Towards the end of any business cycle, financial markets hold the potential to turn schizophrenic. They can sometimes lack coherence, will typically become a little more volatile and turn sensitive to any events that might further detract from the investment environment that would encourage further appreciation. With this in mind, it was rather interesting that US Treasuries sold off yesterday despite their safe-haven status, and this at a time when US equities weakened and the dollar strengthened. These dynamics suggest some funds are exiting risk strategies and moving to cash to help weather the ongoing market storm.
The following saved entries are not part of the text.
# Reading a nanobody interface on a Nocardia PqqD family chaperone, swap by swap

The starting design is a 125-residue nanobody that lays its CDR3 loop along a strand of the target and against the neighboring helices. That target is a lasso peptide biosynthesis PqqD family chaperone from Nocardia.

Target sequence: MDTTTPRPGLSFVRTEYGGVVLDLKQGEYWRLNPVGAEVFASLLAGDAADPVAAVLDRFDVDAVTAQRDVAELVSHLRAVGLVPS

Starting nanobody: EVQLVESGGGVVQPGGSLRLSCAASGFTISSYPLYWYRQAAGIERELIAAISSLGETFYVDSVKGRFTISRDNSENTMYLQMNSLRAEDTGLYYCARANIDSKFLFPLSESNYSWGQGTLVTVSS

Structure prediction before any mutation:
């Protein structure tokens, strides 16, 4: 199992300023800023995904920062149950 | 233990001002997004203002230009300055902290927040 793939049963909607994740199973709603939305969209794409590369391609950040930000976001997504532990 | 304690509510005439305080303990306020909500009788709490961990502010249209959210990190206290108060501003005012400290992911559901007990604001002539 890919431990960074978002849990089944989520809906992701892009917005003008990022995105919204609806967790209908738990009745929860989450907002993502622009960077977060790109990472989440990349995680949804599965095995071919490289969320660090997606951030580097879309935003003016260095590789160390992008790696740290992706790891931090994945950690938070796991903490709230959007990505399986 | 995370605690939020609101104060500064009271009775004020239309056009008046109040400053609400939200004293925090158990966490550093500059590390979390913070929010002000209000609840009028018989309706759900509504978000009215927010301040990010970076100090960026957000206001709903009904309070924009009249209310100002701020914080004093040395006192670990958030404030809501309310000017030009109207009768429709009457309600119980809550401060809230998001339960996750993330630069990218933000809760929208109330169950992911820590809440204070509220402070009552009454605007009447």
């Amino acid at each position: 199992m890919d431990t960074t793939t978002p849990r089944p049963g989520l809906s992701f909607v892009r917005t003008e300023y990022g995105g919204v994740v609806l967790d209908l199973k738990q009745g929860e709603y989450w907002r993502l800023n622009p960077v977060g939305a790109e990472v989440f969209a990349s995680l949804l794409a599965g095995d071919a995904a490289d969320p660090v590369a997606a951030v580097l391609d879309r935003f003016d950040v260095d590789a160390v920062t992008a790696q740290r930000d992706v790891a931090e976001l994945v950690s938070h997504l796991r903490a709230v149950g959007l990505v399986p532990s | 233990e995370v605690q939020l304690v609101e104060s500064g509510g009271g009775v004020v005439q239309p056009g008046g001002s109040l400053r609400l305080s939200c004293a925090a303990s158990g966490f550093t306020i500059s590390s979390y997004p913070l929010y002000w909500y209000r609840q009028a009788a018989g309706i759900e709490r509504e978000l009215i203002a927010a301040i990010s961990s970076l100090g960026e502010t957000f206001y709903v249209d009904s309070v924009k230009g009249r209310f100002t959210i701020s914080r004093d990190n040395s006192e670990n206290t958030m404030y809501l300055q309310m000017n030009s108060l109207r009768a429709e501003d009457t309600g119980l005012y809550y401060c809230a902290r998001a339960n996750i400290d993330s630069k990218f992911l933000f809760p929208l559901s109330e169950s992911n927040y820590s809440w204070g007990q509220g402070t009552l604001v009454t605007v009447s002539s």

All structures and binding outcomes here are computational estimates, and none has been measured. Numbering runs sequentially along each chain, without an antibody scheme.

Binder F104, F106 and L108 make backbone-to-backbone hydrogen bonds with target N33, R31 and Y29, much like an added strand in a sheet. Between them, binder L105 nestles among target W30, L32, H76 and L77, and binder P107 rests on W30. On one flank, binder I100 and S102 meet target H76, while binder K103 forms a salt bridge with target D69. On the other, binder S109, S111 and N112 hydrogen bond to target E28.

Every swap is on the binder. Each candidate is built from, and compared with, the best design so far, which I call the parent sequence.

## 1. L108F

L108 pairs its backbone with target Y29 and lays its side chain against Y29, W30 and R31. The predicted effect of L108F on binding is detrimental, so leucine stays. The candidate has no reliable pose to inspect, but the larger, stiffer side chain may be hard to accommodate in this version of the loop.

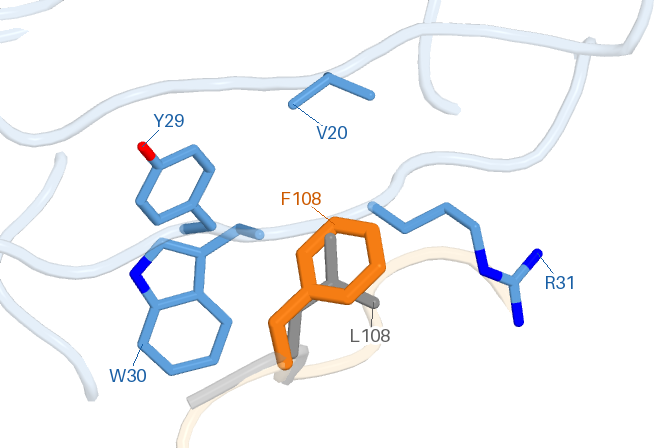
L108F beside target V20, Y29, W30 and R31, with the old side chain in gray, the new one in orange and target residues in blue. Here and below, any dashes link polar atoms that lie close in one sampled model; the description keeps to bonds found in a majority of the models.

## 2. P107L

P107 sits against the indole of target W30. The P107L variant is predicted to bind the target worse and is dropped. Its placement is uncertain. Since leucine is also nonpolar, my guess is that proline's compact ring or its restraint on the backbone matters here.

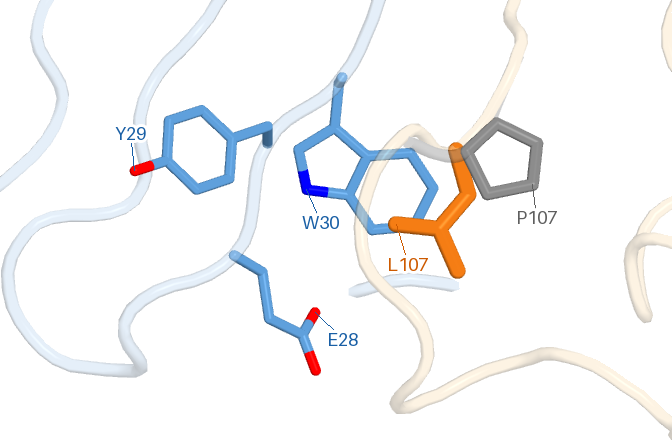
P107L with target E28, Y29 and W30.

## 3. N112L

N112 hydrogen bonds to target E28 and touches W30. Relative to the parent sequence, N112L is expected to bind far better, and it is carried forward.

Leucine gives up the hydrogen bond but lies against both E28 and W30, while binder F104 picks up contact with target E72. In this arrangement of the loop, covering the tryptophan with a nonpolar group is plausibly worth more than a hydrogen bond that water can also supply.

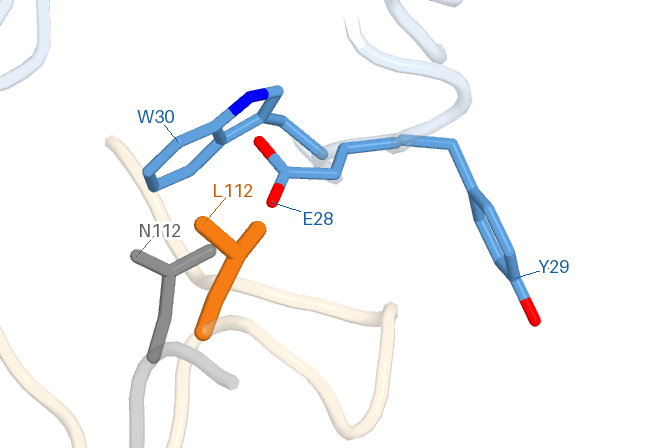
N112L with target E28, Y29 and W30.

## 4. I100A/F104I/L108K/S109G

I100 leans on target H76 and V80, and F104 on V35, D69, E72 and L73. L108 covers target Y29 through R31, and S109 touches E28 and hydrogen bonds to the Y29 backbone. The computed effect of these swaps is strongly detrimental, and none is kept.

Meanwhile, and despite plenty of media coverage and speculation, there’s no new material information about the status of the GNU. The market does not like this kind of uncertainty, especially not against a backdrop of tightening financial conditions globally. As equity markets come under severe pressure due to a spiralling trade war, pro-cyclical assets such as the ZAR naturally come under pressure. It is not until major central banks respond to this financial market instability with easier monetary policy that the pain for higher-Beta assets stops, and, for now, the likes of the US Federal Reserve are still weighing the inflationary risk of the trade war against growing recession risk. More pain thus likely lies ahead, notwithstanding signs of consolidation in the market this morning.

ZAR Markets

The ZAR has found some technical support around R19.6800 overnight after depreciating nearly 5% in two sessions. Its appreciation bias this morning – likely more consolidation than anything else – is consistent with a tentative recovery in market sentiment. That being said, it is still premature to call a bottom for both equity markets and the ZAR, with the trade war still spiralling for now. Volatility remains the order of the day, suggesting good hedging strategies are needed.

Global FX Markets

The Japanese yen and Swiss franc, traditional safe-haven currencies, held near six-month highs on Tuesday as markets reacted to recession fears sparked by President Donald Trump’s sweeping tariffs. The U.S. dollar, typically a safe-haven asset, weakened amid uncertainty over the tariffs’ impact on U.S. growth, losing its usual appeal. Global shares have tumbled since Trump’s tariff announcement last week, prompting retaliatory tariff proposals from China and the EU, which Trump countered with threats of even higher duties. This escalating trade war has driven investors to the yen and franc, while the euro rose sterling regained a footing. The dollar index is currently pivoting around the 103.00 mark as we head into the EU open. Market price action is almost solely because of Trump’s actions barring some minor local factors, which does suggest a reversal of his hardline could stabilise conditions.